I have been thinking about this question a lot lately from the perspective of historical network analysis. Working in the field of art history, the question of an artist’s individual agency is and has been (quelle suprise) a rich topic of discussion for decades. I’ve been hit with the question a few times now: am I trying to claim that actors’ choices are enabled/constrained by the networks they inhabit, or that they themselves are shaping these networks? I’m not alone in arguing that network analysis provides a perfectly reasonable answer: they are mutually constitutive processes, and it all depends on your perspective and scale of analysis.
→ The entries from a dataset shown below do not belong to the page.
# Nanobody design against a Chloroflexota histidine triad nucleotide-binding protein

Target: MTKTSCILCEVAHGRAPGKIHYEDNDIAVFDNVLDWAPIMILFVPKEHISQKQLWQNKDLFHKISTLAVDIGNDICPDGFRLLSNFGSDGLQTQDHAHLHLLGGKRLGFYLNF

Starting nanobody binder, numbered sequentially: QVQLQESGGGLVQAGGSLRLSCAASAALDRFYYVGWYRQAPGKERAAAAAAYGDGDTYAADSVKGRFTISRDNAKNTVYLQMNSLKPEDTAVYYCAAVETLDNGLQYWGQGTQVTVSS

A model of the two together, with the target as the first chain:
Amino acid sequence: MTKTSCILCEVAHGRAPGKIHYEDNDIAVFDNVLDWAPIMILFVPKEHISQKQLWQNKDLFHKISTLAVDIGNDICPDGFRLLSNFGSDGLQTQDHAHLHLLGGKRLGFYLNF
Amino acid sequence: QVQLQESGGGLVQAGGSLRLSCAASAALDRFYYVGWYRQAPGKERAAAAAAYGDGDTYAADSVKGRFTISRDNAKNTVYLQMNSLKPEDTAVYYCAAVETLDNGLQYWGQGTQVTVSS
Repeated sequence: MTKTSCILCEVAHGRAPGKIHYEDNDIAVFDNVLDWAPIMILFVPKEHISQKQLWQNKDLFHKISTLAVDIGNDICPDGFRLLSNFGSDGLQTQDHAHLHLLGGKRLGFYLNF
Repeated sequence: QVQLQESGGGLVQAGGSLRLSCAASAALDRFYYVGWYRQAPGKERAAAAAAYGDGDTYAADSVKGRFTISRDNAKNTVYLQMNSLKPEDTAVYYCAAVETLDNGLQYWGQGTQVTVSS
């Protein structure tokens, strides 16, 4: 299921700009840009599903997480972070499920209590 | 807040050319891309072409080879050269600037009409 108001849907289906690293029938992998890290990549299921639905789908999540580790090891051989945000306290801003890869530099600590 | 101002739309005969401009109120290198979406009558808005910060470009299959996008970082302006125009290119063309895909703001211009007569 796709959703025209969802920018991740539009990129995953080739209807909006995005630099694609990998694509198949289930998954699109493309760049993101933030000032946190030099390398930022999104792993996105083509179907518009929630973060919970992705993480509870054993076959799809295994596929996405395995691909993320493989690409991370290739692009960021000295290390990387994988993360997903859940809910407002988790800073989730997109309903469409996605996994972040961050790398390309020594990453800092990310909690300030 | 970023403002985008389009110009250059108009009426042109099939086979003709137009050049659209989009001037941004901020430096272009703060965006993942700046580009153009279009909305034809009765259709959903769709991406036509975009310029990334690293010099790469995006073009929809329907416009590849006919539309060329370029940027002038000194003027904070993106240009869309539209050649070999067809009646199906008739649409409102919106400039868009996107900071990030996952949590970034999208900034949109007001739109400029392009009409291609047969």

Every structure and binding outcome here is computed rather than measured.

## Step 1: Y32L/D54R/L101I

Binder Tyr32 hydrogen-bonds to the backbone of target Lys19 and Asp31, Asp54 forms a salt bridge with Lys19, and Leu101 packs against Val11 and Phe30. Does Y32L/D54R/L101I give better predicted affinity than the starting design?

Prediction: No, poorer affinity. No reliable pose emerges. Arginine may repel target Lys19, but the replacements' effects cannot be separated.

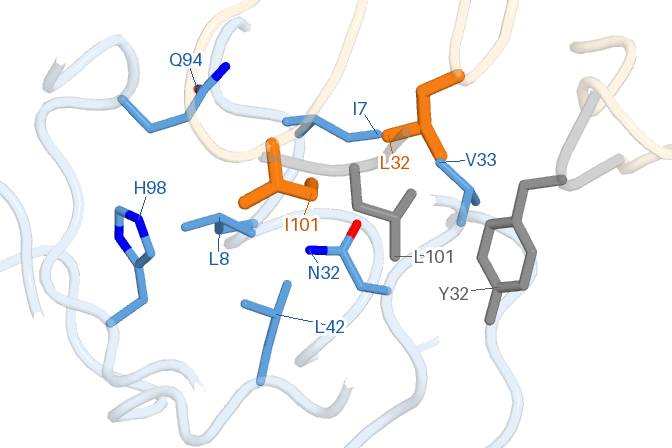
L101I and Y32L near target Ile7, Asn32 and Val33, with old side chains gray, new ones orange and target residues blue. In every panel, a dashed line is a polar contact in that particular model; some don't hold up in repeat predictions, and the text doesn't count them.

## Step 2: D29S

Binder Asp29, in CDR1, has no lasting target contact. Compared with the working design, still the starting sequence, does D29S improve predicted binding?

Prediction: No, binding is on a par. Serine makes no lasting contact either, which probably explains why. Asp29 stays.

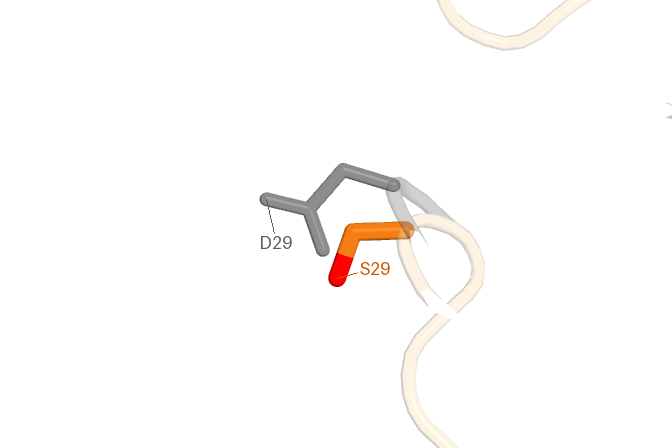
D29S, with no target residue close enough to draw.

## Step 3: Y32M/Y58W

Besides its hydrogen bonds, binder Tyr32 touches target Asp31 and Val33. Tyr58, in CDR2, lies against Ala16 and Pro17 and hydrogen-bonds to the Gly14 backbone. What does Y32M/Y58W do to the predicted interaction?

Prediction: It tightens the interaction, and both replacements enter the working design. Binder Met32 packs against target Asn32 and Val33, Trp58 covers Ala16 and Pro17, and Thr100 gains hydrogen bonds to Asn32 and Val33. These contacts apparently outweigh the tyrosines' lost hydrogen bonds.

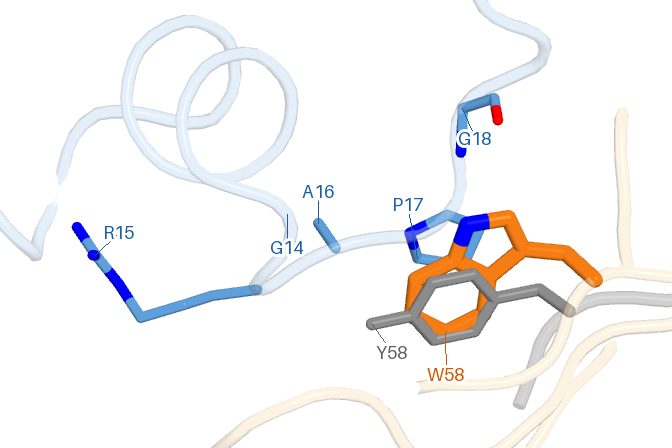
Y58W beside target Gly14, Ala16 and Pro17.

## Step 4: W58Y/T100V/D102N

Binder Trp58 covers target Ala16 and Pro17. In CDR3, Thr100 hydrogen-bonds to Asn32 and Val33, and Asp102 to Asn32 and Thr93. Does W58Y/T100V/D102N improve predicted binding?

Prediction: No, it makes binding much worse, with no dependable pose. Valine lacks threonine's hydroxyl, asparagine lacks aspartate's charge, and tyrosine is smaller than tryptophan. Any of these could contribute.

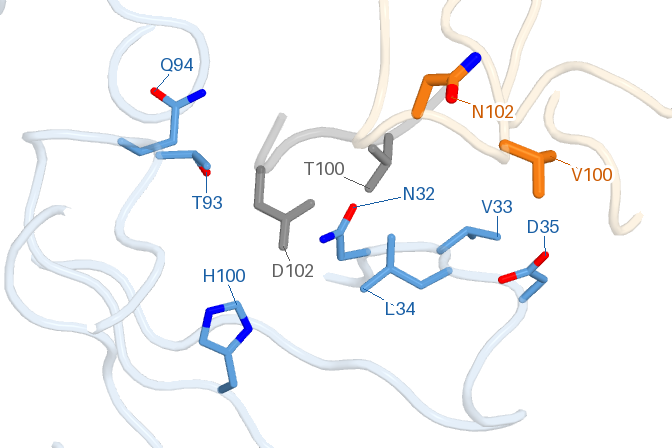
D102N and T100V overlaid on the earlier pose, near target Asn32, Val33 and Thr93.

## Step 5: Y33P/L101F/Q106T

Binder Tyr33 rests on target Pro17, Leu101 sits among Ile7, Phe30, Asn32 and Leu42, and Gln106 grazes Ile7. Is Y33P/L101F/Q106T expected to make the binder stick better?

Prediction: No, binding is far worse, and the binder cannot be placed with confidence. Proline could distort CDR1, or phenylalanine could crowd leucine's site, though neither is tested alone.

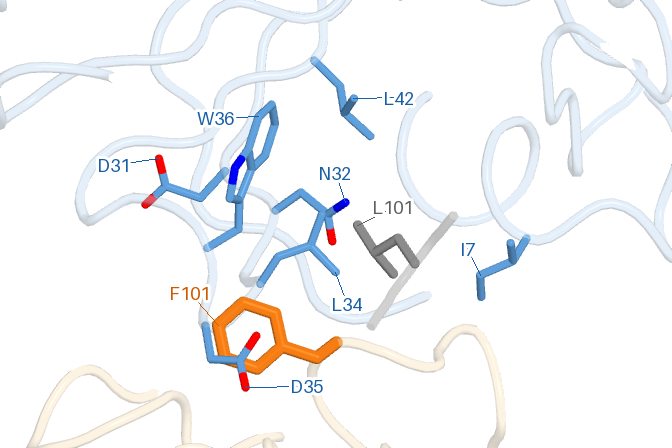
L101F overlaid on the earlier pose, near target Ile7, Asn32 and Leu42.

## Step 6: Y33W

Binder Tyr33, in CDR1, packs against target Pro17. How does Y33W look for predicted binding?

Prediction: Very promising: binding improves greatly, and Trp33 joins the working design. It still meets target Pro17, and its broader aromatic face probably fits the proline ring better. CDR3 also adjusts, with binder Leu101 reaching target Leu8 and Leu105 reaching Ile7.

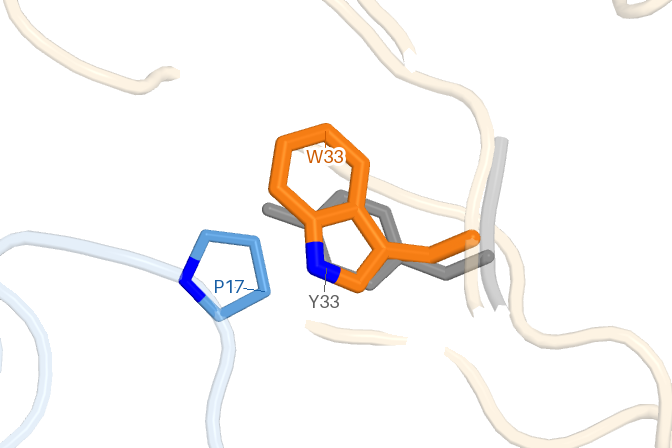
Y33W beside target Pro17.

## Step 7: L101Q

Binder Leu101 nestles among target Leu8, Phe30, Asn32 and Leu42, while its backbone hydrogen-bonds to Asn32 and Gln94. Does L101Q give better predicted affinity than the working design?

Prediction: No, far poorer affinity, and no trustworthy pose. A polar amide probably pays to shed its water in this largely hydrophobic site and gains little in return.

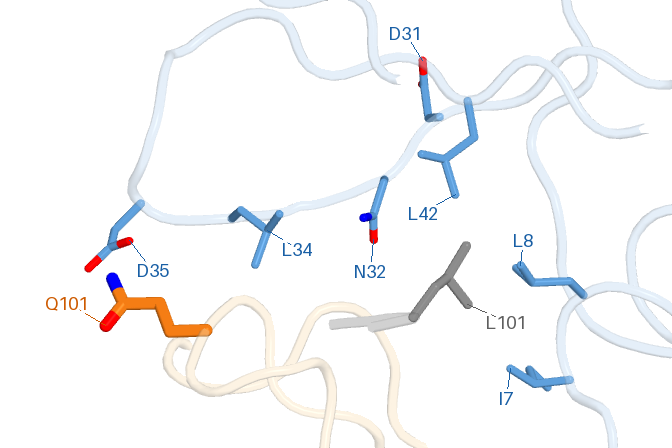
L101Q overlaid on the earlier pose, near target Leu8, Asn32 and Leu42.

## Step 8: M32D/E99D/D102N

Padgett and Powell (2012) put it nicely: “In the short run, actors create relations; in the long run, relations create actors.” Employing these quantitative, innately structuralist methods, I’ve found complex and delightfully contradictory evidence about how much my particular subject network (artistic print production networks in the early modern Low Countries) underwent both change and stasis, depending on the particular measure and scale you are looking at. I think (yes, I am biased 🙂 the resulting picture is far more vibrant than that provided by non-quantitative literature that takes a “fuzzy” view of what networks can and should mean.
p.s. I assume you have seen kieranhealy.org/files/papers/fuck-nuance.pdf
Thanks. I absolutely agree. The apparent intractability re: shaping or being shaped by networks (or, more grandly, being agents of history or slaves to non-human economic or evolutionary processes) is, like you say, a result of our inability to shift scale and appreciate that different things may be going on depending on the distance of our perspective. But we can’t begin to talk about the delightful tensions of scaled effects until, ironically, we adopt some structuralist priors. I’m glad to see that people looking at such different cultural data are nevertheless coming to the same conclusion, that structuralist methods are not at all incommensurate with “nuanced” (in the good sense!) theory building.
And, yes, I loved Healy’s piece. I meant to link it where I put nuance in scare-quotes in the post.
Great post. Glad someone picked up our backchannel rumblings!
You may be interested to know that in the two weeks running up to the conference I’d been preparing for teaching some art history theory and methods modules and – surprise, surprise – structuralism and post-structuralism has comes up a lot. I have to thank Melvin though for prodding me to connect my paper with my teaching prep. I guess my realisation there and then sitting in my chair at the conference was that I could frame my ‘be positivist first, subject to all the critique later’ approach via (post)structuralist theory, and that – as Matthew notes – I shouldn’t really worry too much about that as I hardly have a choice in the matter: that is just what we humanists do, of whatever ilk.
On Ben’s point about bean counting not being quant, I agree. I have friends on the more science end of the spectrum would giggle at the notion that what I do with a concordancer is quant (no real stats, no significance testing et al). What I’d say to that – however – is that *most* of the humanities, and certain most of History, has spent the last four decades forgetting how to count (we don’t teach our students to count, we don’t put counting in our undergraduate ‘what it is to be a Historian’ books any more – I ranted a bit too far on this some time back… http://britishlibrary.typepad.co.uk/digital-scholarship/2014/04/digital-history-and-the-death-of-quant.html). So I think we’re going to have to accept that quant means different things in different places (OT, as qual means different things in different places: what most historians do is rather removed from ‘qualitative analysis’ that codes data is SPSS and looks for trends…).